## [Exercise description]
Please report every line from the material that contains the word "were".

## [Provided material]

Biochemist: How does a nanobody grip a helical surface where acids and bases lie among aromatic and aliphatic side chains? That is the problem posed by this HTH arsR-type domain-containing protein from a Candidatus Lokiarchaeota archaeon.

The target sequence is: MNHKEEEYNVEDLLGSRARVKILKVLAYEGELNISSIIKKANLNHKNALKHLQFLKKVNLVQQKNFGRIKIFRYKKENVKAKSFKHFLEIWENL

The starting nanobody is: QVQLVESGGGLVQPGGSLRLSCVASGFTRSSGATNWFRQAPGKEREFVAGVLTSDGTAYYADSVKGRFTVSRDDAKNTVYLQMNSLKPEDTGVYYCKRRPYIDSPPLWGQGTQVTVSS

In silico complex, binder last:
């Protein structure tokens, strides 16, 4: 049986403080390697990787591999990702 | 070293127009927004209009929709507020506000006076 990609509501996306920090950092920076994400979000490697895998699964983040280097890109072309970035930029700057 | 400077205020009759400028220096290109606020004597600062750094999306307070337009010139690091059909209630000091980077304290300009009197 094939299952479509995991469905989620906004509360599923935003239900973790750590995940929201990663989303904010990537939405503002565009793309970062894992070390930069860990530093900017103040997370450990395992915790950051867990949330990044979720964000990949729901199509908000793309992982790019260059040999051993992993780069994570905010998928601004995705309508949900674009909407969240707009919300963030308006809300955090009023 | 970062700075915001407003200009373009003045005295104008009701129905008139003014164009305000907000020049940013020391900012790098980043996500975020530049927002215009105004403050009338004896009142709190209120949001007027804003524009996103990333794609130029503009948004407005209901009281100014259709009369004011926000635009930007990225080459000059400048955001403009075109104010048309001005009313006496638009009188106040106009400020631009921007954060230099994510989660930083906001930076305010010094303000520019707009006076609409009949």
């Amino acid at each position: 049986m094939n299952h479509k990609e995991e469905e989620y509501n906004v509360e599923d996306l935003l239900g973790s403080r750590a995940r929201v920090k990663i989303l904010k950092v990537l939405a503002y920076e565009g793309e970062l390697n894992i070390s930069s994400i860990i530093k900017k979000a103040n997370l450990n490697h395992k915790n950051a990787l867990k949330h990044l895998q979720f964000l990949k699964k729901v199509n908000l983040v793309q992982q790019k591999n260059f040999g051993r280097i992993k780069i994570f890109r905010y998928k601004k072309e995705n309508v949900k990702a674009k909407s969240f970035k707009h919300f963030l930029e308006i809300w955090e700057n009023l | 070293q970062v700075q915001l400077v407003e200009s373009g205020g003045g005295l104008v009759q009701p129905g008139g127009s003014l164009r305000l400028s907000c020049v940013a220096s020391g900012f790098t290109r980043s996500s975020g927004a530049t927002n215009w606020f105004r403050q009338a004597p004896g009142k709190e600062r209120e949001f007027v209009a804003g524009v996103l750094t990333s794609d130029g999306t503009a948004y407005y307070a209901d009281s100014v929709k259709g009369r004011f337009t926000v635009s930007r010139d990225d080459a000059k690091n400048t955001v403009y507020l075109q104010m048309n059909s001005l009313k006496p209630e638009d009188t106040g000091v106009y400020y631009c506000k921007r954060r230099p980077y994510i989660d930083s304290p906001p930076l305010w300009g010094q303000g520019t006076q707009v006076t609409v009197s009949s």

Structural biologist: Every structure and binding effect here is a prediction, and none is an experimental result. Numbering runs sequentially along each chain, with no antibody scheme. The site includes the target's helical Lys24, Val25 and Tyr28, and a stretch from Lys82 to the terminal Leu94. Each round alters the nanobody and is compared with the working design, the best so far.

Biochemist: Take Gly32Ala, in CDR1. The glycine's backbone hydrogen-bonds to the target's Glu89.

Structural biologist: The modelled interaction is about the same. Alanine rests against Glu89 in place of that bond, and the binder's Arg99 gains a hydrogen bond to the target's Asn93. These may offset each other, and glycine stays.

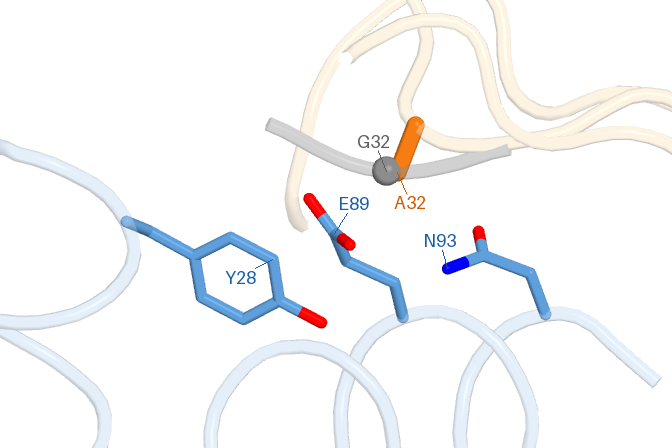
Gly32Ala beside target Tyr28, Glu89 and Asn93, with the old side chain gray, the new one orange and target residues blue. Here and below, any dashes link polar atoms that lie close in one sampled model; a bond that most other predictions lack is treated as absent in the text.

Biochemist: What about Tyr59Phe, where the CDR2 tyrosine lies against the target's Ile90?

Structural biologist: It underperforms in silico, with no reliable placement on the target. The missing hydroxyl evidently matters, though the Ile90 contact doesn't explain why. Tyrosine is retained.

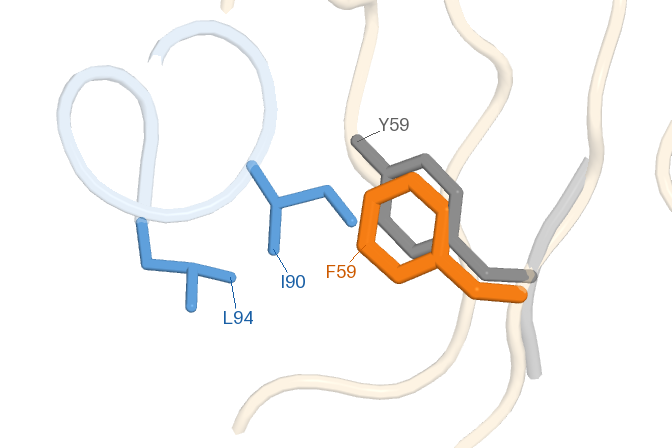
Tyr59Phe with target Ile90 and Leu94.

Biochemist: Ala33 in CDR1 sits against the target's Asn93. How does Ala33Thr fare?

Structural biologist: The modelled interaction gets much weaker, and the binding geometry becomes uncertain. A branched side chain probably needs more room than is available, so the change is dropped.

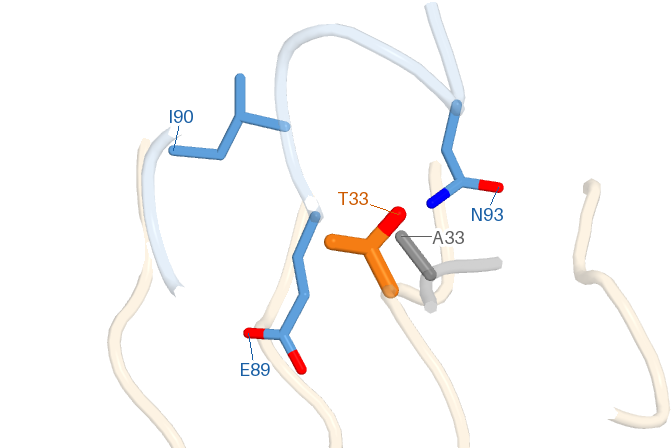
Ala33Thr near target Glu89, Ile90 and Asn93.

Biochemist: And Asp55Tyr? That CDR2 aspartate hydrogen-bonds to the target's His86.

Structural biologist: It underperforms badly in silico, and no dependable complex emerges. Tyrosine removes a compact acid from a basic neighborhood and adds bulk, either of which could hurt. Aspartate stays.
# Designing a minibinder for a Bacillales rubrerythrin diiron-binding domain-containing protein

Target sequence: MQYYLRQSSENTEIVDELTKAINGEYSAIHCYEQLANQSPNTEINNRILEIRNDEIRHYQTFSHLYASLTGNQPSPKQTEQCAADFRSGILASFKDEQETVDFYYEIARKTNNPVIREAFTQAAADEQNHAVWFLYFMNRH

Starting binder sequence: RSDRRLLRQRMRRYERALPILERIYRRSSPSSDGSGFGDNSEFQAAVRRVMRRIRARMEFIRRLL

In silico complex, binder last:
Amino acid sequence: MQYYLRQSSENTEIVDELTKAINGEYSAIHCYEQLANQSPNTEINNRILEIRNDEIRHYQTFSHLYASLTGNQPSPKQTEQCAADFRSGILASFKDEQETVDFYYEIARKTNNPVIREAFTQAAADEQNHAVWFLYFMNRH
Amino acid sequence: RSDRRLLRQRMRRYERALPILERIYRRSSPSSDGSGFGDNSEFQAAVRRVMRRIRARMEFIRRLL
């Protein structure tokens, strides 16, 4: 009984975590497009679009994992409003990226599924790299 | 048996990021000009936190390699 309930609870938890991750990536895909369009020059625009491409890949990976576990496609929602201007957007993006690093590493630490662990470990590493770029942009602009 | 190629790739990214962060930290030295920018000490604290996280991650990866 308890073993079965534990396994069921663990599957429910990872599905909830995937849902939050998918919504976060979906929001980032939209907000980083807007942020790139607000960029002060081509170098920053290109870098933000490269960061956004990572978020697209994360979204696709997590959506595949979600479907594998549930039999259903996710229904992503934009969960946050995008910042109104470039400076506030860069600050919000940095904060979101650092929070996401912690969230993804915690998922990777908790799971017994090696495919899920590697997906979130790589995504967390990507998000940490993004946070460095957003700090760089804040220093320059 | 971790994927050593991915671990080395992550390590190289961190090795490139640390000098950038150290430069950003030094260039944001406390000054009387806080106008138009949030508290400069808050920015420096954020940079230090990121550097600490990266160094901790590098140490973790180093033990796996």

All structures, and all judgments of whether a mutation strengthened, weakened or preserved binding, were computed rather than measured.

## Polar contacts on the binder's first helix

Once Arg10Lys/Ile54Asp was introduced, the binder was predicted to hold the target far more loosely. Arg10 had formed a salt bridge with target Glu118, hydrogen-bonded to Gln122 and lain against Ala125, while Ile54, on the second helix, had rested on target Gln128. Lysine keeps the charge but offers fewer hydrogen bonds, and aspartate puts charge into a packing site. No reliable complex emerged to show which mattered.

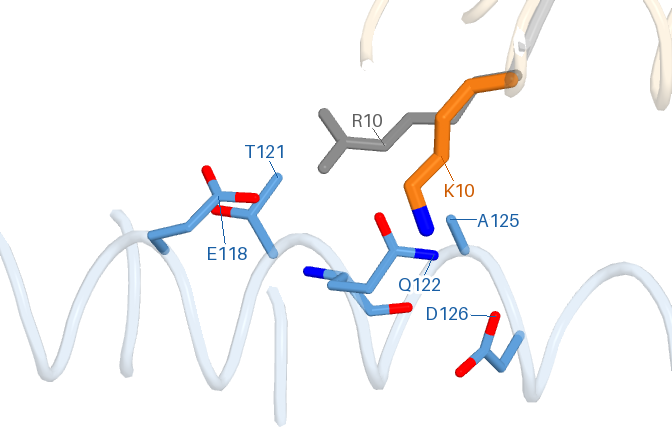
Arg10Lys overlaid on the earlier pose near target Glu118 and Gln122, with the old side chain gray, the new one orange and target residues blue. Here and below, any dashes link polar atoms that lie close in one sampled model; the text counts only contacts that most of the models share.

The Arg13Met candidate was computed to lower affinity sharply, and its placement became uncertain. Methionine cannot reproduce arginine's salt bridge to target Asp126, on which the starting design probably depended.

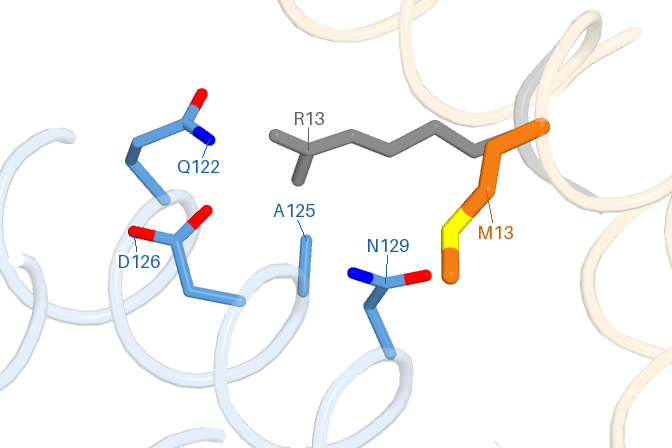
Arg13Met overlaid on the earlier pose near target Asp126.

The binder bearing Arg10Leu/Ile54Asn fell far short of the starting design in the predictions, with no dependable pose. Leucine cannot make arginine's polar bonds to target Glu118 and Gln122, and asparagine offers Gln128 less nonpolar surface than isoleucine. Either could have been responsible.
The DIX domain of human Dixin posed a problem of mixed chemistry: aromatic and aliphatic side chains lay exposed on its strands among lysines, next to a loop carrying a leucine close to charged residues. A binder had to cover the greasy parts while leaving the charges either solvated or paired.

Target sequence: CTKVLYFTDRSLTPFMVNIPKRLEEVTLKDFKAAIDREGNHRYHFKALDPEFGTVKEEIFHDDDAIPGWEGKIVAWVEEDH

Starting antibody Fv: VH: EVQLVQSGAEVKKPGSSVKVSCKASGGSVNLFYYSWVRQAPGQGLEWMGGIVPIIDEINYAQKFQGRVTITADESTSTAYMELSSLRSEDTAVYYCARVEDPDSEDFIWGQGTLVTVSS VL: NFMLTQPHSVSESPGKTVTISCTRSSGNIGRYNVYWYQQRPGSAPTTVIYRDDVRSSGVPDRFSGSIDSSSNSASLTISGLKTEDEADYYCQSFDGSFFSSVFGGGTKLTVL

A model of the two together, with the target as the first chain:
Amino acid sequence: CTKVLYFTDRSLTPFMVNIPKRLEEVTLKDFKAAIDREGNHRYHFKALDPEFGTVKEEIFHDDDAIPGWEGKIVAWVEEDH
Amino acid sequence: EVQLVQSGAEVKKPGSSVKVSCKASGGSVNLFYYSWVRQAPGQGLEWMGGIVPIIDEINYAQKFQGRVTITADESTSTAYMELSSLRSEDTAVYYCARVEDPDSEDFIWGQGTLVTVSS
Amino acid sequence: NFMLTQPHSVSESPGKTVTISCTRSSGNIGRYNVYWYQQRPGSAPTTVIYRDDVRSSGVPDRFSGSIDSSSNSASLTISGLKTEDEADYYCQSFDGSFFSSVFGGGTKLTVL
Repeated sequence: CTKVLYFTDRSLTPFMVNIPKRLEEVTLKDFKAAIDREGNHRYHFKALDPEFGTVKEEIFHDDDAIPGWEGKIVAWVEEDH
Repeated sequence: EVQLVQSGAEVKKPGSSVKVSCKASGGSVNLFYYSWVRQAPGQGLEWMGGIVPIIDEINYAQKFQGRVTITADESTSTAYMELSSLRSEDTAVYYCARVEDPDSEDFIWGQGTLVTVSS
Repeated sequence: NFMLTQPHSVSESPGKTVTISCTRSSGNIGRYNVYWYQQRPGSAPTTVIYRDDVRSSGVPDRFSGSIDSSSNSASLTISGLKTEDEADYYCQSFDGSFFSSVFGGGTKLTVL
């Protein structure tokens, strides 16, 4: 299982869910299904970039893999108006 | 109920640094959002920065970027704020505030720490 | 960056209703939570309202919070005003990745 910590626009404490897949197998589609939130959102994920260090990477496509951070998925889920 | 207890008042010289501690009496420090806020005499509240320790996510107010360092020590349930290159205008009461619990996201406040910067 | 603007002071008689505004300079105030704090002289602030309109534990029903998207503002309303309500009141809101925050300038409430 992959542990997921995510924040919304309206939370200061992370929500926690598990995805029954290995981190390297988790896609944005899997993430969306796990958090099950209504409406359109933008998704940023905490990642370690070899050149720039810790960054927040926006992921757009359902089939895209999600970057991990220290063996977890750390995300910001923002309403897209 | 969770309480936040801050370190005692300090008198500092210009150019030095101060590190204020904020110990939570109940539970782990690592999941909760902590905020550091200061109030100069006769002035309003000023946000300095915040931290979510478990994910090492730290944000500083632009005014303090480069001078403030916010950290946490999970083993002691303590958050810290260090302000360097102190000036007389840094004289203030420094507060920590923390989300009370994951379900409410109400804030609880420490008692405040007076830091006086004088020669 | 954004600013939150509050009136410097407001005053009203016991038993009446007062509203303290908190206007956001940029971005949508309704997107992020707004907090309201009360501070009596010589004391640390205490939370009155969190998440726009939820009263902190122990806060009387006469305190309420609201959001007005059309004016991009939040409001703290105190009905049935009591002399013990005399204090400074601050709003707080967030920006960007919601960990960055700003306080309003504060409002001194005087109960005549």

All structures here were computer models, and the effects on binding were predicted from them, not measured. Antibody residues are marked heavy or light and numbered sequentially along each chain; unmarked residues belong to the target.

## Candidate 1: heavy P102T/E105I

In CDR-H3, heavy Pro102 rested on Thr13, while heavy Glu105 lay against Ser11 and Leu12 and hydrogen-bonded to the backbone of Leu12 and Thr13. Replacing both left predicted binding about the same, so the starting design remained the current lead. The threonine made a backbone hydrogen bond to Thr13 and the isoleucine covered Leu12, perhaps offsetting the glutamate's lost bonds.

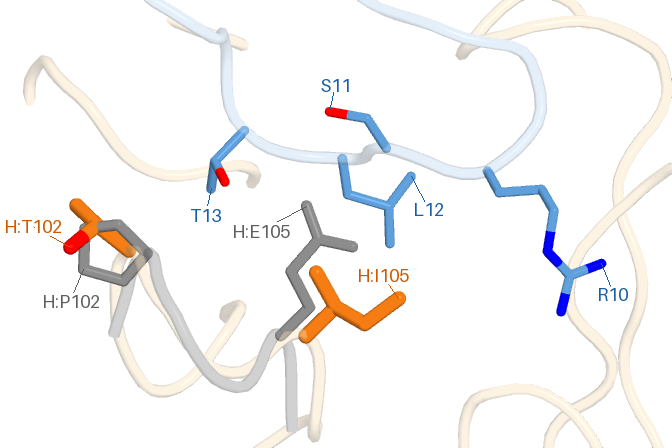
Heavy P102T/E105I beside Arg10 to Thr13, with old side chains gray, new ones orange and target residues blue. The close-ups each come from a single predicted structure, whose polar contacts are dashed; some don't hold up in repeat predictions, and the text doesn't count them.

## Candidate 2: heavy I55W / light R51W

## [Expected output]
All structures, and all judgments of whether a mutation strengthened, weakened or preserved binding, were computed rather than measured.
All structures here were computer models, and the effects on binding were predicted from them, not measured. Antibody residues are marked heavy or light and numbered sequentially along each chain; unmarked residues belong to the target.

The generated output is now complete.